> [Stored entries]:
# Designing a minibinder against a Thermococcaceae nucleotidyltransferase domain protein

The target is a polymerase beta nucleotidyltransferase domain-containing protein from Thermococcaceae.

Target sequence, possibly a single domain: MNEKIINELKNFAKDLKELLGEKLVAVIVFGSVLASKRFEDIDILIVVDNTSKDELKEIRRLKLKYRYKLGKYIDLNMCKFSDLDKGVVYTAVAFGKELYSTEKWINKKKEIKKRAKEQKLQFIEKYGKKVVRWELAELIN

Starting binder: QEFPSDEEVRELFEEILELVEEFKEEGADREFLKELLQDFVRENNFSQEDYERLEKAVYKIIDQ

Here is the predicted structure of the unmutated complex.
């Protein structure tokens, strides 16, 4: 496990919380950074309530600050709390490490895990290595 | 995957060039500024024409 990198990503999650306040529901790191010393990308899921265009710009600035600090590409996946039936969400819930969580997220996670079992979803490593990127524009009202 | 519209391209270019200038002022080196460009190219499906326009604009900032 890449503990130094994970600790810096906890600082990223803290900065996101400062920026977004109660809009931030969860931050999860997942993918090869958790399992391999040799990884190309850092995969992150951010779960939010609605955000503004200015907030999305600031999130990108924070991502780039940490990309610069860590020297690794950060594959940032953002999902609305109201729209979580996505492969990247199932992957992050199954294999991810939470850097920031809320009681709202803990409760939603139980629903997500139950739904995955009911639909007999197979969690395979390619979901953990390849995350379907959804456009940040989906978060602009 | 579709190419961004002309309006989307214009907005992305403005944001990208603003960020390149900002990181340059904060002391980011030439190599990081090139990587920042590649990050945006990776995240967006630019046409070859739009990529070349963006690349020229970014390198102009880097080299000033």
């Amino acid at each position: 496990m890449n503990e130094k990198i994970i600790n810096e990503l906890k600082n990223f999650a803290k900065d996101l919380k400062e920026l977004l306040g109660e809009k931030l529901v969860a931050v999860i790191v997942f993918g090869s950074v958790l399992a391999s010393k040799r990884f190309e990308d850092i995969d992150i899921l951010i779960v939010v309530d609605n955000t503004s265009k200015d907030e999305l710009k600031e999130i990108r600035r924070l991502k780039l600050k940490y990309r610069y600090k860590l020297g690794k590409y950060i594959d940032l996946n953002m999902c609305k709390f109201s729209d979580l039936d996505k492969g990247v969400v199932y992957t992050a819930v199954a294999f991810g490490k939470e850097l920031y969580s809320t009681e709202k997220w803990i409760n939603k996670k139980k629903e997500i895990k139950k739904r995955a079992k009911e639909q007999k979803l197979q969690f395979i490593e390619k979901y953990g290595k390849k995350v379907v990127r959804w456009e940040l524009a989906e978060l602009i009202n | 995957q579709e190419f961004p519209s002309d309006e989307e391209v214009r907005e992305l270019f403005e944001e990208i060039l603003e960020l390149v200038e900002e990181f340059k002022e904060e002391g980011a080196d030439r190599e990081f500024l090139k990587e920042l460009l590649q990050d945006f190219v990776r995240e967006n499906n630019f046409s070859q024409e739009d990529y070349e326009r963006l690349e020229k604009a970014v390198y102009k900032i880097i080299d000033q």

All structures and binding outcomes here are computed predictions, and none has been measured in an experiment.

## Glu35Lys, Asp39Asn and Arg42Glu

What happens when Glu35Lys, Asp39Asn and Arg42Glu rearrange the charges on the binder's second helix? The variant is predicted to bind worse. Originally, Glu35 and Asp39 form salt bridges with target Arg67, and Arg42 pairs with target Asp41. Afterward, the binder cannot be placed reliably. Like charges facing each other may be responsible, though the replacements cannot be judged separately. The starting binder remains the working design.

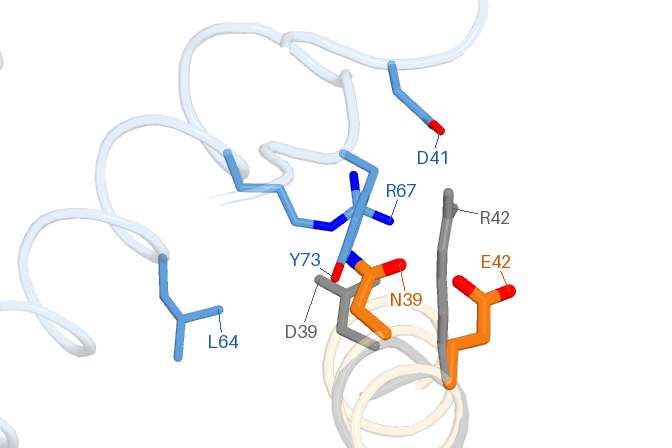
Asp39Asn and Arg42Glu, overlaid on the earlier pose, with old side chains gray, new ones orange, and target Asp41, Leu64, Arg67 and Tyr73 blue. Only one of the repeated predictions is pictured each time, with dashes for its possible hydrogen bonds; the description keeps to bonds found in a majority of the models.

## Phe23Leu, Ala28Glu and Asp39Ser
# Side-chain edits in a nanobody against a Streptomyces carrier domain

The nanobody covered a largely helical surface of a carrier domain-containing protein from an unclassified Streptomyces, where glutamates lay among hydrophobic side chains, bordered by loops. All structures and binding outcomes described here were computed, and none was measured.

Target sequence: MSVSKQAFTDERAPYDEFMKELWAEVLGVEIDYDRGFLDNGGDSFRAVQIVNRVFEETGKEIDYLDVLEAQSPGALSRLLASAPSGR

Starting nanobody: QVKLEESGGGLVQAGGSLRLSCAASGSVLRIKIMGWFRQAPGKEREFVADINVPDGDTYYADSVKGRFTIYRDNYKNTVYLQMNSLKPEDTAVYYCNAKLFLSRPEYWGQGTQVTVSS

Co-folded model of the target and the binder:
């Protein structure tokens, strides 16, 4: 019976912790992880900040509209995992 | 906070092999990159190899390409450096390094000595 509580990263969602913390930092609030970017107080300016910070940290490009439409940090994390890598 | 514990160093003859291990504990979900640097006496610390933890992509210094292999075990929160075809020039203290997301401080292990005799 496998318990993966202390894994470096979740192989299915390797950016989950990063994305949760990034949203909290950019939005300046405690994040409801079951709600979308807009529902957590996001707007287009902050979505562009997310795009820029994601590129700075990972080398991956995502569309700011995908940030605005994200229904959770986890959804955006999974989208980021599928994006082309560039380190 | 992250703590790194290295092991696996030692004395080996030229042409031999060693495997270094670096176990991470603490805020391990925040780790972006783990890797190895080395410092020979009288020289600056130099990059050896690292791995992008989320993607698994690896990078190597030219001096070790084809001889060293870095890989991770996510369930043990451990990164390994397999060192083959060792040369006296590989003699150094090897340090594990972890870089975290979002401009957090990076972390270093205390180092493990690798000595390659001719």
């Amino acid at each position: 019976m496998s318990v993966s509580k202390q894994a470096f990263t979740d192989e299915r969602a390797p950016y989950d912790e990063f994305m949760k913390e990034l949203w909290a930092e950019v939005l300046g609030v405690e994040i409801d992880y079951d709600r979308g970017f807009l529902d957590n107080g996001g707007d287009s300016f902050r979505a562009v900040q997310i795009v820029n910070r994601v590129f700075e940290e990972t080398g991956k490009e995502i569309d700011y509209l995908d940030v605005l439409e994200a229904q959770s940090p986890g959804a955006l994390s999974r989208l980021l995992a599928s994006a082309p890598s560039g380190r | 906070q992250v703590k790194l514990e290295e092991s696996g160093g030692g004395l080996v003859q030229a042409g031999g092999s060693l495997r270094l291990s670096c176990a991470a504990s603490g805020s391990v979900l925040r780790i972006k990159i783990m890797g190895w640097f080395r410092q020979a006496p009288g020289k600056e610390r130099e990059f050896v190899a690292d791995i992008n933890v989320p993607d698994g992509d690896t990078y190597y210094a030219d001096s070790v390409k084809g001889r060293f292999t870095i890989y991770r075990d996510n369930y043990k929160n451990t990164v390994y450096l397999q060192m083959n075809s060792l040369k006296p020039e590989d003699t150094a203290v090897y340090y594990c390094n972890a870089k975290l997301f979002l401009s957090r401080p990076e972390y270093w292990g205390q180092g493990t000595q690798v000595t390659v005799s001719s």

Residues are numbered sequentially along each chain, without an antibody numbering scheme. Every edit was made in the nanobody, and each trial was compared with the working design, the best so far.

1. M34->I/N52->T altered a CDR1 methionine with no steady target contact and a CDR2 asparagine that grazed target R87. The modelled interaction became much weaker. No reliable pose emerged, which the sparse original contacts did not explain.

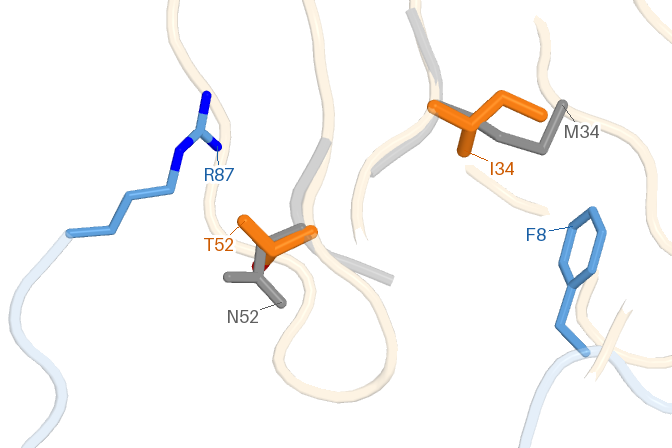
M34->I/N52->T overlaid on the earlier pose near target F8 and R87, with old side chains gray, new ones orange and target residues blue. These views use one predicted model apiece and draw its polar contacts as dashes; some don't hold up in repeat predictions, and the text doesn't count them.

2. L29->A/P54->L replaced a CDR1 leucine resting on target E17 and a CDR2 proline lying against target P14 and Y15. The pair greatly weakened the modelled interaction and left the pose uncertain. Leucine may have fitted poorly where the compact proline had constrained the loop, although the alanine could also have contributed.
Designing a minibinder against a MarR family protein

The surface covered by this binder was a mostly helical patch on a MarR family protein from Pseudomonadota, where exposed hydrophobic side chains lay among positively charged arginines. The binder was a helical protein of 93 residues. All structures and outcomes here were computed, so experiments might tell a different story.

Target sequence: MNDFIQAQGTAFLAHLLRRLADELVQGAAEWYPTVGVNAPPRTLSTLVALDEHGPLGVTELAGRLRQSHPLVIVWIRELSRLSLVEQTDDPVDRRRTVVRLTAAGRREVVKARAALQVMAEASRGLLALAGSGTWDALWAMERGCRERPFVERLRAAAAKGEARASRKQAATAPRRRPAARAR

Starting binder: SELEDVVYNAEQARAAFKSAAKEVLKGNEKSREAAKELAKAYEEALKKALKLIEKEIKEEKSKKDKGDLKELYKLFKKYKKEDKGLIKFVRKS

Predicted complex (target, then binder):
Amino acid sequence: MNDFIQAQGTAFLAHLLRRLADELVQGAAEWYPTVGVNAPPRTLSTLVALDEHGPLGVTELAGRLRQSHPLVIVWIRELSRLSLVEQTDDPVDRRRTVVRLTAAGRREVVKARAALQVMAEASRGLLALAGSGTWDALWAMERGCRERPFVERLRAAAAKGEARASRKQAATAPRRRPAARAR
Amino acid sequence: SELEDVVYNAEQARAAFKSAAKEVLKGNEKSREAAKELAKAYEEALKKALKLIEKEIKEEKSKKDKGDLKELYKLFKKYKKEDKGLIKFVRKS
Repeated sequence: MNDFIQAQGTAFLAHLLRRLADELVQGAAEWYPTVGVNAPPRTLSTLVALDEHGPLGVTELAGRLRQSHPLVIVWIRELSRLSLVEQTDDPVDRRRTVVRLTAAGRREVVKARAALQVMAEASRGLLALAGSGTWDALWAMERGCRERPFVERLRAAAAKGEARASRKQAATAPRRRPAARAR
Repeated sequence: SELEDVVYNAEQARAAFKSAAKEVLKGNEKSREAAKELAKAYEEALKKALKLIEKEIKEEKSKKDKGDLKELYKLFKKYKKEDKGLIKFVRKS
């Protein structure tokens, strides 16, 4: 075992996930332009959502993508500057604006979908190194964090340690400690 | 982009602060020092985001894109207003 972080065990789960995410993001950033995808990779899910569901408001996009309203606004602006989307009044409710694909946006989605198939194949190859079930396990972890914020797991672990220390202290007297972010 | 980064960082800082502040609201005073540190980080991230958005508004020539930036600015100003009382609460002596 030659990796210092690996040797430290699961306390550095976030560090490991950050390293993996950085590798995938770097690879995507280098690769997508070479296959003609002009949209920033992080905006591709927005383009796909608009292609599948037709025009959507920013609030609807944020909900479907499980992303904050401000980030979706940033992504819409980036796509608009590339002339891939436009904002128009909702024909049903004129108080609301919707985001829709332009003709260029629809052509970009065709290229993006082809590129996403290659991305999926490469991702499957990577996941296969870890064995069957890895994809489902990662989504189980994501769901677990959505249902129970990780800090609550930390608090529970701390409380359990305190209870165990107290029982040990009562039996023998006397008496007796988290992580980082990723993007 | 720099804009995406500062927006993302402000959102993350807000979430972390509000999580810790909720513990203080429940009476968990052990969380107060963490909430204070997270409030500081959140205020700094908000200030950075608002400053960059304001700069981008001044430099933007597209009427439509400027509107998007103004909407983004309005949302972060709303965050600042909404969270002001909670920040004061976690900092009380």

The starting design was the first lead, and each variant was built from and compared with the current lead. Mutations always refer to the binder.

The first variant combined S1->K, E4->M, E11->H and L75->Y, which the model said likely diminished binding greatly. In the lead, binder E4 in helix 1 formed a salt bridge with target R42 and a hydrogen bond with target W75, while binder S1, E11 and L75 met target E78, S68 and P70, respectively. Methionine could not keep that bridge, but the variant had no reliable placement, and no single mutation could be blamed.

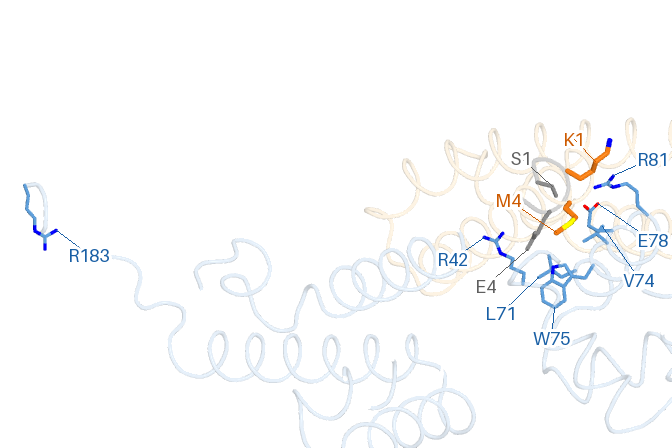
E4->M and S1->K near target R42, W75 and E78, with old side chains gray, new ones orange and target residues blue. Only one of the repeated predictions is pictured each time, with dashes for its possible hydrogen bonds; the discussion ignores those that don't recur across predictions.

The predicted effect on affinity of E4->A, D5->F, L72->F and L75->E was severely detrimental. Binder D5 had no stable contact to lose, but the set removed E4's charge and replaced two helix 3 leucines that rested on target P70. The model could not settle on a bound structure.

> [What the task requires]:
Which lines of the records above hold the word "helical"? Copy each of them.

> [Exercise result]:
The nanobody covered a largely helical surface of a carrier domain-containing protein from an unclassified Streptomyces, where glutamates lay among hydrophobic side chains, bordered by loops. All structures and binding outcomes described here were computed, and none was measured.
The surface covered by this binder was a mostly helical patch on a MarR family protein from Pseudomonadota, where exposed hydrophobic side chains lay among positively charged arginines. The binder was a helical protein of 93 residues. All structures and outcomes here were computed, so experiments might tell a different story.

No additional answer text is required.